• [RECORDS SHOWN]
——————
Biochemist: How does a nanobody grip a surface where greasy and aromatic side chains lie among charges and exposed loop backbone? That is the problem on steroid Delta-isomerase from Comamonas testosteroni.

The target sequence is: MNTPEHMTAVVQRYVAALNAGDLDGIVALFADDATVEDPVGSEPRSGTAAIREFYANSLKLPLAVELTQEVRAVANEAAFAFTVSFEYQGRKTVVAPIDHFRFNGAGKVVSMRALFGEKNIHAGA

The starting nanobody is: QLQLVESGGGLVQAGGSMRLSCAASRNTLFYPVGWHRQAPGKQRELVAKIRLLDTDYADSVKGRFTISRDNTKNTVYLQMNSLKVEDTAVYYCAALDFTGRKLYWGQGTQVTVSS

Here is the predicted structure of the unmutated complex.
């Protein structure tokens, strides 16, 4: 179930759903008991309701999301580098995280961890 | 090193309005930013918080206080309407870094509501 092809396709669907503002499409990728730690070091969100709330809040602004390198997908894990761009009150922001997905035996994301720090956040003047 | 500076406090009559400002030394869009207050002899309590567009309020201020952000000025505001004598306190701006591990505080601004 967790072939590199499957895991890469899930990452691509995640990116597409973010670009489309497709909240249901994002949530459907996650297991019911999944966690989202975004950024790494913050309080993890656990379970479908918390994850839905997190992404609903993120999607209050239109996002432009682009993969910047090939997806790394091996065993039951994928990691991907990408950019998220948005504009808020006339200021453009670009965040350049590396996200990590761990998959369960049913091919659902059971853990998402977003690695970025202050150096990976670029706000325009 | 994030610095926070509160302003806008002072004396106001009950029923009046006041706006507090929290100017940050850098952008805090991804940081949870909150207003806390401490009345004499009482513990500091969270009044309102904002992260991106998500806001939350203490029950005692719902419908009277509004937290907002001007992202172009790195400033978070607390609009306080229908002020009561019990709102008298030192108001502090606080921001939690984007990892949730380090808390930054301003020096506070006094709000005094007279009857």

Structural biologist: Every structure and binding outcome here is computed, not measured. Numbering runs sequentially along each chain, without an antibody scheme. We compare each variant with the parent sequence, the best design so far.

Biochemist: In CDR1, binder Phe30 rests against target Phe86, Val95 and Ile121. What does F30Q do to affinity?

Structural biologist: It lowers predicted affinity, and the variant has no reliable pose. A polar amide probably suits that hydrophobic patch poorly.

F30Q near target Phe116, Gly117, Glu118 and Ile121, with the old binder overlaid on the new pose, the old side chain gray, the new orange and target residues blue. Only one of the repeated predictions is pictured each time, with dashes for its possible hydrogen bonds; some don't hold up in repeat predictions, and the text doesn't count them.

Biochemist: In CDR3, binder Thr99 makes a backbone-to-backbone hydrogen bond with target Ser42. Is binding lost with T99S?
——————
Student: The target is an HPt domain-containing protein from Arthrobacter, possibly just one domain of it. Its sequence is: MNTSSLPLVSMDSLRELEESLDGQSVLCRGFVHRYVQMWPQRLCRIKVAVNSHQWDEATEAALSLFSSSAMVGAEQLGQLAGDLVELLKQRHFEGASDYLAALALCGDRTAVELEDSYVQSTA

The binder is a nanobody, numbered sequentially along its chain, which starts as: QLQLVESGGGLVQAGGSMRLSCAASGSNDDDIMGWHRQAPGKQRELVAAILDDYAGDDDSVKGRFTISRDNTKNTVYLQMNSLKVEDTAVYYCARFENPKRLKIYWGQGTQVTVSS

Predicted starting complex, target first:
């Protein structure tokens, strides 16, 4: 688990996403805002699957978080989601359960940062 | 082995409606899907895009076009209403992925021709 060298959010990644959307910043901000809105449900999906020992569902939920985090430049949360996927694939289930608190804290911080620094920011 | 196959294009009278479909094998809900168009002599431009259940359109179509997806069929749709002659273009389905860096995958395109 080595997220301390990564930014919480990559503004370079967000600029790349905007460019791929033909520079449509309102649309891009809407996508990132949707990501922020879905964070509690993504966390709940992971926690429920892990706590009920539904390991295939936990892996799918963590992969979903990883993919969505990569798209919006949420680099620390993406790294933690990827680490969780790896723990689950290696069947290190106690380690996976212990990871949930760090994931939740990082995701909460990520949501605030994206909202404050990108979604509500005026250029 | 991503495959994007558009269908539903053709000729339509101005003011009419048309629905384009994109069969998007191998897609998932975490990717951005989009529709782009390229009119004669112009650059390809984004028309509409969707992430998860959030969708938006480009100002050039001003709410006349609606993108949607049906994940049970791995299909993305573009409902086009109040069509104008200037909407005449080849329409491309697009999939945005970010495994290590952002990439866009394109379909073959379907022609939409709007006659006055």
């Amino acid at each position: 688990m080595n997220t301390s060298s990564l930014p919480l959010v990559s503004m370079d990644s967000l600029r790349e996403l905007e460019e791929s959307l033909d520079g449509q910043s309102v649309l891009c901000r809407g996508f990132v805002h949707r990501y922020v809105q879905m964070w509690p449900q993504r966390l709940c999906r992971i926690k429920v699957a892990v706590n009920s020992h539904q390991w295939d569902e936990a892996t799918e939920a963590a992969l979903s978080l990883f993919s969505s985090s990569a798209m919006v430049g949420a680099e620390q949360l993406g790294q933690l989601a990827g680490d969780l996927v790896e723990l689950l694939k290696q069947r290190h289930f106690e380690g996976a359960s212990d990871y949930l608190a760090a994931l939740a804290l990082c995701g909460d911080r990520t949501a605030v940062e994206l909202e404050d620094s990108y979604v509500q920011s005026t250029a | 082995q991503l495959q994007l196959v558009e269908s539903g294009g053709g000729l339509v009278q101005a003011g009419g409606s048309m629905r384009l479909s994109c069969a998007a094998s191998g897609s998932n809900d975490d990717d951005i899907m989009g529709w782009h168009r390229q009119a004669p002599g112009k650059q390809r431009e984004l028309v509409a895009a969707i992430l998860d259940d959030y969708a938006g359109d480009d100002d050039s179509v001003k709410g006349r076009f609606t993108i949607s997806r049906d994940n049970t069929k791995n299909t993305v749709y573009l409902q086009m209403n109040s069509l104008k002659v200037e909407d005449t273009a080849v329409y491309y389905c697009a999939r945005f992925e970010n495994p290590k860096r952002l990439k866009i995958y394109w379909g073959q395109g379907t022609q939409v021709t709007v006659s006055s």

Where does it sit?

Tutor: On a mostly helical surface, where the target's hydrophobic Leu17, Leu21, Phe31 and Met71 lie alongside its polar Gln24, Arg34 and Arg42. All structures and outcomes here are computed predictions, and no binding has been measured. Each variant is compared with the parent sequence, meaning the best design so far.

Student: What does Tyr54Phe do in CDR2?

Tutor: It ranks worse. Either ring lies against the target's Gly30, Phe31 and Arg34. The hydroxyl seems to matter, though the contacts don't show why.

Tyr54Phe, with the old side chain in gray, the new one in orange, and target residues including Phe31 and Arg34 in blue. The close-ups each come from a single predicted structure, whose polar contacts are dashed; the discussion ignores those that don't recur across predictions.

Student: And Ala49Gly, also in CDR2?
——————
• [INSTRUCTIONS TO FOLLOW] Within the material above, extract exactly the lines that start at the line containing "Tutor: It ranks" and stop after the line containing "Student: And Ala49Gly, also in CDR2?", and only those.

• [SOLUTION TO THIS TASK]
Tutor: It ranks worse. Either ring lies against the target's Gly30, Phe31 and Arg34. The hydroxyl seems to matter, though the contacts don't show why.

Tyr54Phe, with the old side chain in gray, the new one in orange, and target residues including Phe31 and Arg34 in blue. The close-ups each come from a single predicted structure, whose polar contacts are dashed; the discussion ignores those that don't recur across predictions.

Student: And Ala49Gly, also in CDR2?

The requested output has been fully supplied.